Des manifestations massives suscitent l’espoir dans un contexte de recul des droits et de l’indépendance de la justice
Les droits des gens sont bafoués par les gouvernements d’Europe et d’Asie centrale, qui répriment les manifestations et s’emploient à saper l’indépendance de la justice pour ne pas avoir à rendre de comptes, a déclaré Amnistie internationale jeudi 16 avril, à l’occasion de la publication de son rapport annuel sur la situation des droits humains dans la région.
L’organisation a salué le courage des personnes qui sont descendues dans la rue pour défendre leurs propres droits et ceux des autres, mais a souligné que les États continuaient de se livrer en toute impunité à des violations des droits humains partout dans la région.
« En 2019, en Europe et en Asie centrale, des gens ont été en butte à des menaces, des actes d’intimidation, des poursuites judiciaires, un usage excessif de la force par la police, et des discriminations.

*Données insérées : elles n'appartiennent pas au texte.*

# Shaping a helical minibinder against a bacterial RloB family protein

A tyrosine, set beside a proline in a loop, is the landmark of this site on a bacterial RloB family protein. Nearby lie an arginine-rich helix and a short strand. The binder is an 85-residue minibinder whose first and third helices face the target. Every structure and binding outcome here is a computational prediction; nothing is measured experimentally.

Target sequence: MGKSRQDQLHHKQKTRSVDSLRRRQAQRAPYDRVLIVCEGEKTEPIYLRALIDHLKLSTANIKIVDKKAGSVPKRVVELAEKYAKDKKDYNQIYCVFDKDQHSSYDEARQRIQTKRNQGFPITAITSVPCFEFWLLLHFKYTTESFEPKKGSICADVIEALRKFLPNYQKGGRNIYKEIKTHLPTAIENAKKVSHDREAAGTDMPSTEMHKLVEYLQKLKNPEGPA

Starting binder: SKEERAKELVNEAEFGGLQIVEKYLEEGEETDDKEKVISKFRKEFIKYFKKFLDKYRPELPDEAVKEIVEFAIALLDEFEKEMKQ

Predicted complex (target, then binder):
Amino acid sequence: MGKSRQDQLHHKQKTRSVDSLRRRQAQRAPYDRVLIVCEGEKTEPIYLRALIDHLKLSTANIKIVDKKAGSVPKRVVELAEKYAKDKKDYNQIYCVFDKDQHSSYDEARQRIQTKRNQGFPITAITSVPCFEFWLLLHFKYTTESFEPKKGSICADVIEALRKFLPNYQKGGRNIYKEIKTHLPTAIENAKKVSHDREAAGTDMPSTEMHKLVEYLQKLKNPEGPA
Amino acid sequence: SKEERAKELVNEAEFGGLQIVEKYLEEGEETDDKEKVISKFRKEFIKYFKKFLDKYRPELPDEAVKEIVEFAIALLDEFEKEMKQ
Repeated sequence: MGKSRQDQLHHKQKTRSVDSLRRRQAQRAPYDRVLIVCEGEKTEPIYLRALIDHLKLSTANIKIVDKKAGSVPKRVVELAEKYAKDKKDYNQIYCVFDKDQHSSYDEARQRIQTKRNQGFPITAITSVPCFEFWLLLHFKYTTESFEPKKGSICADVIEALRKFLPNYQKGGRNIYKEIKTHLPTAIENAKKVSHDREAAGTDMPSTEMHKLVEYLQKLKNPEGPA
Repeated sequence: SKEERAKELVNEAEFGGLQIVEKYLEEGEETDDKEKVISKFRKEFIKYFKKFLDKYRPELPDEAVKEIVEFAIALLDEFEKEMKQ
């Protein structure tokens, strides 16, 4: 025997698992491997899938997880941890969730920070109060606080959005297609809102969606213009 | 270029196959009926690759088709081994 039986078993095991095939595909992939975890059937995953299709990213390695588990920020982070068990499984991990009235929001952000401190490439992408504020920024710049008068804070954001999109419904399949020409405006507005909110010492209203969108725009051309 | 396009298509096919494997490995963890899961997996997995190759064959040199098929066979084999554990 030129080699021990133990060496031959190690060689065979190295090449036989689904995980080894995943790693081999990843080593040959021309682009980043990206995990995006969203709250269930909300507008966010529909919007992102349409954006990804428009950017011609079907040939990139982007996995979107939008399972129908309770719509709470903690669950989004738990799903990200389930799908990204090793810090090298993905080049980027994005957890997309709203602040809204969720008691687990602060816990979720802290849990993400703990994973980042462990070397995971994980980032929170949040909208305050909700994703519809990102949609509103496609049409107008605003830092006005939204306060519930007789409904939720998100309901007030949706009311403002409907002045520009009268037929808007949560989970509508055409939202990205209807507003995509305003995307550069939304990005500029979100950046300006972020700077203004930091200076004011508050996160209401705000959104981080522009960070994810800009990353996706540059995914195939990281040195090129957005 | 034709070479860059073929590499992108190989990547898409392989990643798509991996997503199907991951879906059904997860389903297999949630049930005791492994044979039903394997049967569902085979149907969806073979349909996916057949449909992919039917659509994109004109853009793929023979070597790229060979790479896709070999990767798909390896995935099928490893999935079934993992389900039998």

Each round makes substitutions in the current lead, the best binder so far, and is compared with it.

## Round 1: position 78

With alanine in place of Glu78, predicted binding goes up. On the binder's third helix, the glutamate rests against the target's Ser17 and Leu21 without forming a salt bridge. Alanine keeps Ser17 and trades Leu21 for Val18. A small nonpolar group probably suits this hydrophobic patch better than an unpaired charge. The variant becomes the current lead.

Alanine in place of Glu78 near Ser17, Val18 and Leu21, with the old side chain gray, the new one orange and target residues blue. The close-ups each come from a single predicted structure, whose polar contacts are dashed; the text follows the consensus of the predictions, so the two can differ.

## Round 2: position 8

Cependant, la mobilisation de simples citoyens et citoyennes qui, courageusement, ont osé s’élever contre ces agissements et demander des comptes aux États apporte une lueur d’espoir pour l’avenir », a déclaré Marie Struthers, directrice du programme Europe à Amnistie internationale.
L’indépendance de la justice menacée
En Pologne, l’indépendance du pouvoir judiciaire – condition sine qua non de l’équité des procès et du respect des droits humains – a été mise en péril, le parti au pouvoir ayant pris des mesures radicales en vue d’exercer un contrôle sur les juges et les tribunaux.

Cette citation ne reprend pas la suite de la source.